Problem -> Write out the data exactly from its first line onward, ending with the line in which "The surface covered" appears.
(Provided entries Opens)
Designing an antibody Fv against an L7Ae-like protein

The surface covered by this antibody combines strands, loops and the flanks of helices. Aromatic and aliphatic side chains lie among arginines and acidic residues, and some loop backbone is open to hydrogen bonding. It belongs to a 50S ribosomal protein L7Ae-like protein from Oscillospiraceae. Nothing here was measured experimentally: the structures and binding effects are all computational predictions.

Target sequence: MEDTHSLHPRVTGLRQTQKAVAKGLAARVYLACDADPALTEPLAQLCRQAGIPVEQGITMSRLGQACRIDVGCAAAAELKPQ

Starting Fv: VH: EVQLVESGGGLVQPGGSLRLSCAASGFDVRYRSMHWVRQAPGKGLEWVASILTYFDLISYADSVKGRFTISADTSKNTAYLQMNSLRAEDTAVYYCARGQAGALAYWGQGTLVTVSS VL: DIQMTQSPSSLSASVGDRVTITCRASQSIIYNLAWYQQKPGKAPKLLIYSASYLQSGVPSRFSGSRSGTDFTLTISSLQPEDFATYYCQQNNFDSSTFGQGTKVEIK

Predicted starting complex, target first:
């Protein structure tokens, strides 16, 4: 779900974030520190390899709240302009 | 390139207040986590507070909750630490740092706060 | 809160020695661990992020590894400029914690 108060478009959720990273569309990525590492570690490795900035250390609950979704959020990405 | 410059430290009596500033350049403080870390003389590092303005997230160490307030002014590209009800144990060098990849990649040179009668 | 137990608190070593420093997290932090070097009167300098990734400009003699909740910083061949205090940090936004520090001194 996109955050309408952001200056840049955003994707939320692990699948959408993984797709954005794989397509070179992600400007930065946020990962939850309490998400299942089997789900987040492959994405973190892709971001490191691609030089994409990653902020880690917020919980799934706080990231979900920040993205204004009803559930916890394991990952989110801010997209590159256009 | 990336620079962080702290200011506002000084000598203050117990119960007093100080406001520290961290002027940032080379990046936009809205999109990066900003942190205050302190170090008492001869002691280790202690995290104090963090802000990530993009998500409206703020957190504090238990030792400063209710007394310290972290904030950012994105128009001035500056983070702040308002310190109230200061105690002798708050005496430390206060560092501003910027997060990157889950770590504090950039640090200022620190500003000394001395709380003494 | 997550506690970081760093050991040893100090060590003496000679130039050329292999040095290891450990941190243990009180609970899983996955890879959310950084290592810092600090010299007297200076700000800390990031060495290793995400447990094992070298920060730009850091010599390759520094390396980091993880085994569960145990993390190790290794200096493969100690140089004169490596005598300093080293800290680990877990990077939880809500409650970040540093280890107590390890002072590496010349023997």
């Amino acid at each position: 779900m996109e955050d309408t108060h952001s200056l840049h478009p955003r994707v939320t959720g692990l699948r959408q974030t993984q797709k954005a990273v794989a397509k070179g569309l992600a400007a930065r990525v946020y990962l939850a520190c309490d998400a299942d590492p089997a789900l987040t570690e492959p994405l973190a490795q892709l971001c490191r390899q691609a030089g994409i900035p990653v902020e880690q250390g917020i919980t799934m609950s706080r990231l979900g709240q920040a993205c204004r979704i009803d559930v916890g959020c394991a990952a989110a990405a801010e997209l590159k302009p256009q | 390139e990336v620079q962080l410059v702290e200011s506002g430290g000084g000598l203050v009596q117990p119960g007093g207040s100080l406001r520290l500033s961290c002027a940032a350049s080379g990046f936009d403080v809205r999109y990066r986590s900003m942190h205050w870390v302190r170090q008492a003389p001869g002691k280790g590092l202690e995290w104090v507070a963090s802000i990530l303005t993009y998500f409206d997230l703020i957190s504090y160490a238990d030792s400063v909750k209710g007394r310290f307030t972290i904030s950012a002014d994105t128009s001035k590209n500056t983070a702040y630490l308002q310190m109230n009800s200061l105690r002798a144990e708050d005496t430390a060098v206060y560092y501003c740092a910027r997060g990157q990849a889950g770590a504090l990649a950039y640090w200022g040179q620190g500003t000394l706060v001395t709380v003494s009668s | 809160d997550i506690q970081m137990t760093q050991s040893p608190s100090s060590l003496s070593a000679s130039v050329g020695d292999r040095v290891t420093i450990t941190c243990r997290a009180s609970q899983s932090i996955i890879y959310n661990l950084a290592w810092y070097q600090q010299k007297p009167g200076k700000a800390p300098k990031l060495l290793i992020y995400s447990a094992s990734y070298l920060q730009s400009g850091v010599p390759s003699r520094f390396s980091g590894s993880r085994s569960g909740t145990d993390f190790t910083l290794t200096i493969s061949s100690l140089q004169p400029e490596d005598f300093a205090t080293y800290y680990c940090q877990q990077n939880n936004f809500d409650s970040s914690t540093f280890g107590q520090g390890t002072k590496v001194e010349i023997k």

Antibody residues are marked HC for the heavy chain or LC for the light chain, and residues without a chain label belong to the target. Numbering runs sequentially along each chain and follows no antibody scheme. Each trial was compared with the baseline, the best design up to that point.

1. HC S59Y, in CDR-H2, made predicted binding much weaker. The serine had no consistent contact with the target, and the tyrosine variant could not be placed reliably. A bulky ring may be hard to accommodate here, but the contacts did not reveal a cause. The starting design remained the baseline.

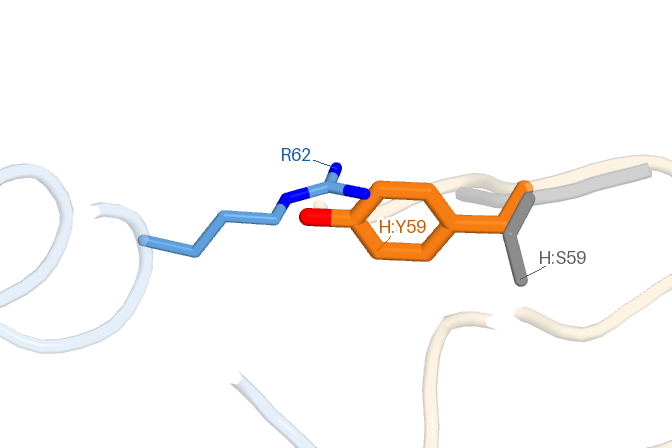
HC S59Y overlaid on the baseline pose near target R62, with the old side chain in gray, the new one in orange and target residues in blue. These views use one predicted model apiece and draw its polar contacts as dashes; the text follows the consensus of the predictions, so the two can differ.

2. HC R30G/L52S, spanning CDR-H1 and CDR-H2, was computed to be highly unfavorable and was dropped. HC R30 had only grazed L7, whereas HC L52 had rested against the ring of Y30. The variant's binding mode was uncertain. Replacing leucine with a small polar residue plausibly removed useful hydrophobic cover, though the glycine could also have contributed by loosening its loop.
(Provided entries Closes)
Output of the task ->
Designing an antibody Fv against an L7Ae-like protein

The surface covered by this antibody combines strands, loops and the flanks of helices. Aromatic and aliphatic side chains lie among arginines and acidic residues, and some loop backbone is open to hydrogen bonding. It belongs to a 50S ribosomal protein L7Ae-like protein from Oscillospiraceae. Nothing here was measured experimentally: the structures and binding effects are all computational predictions.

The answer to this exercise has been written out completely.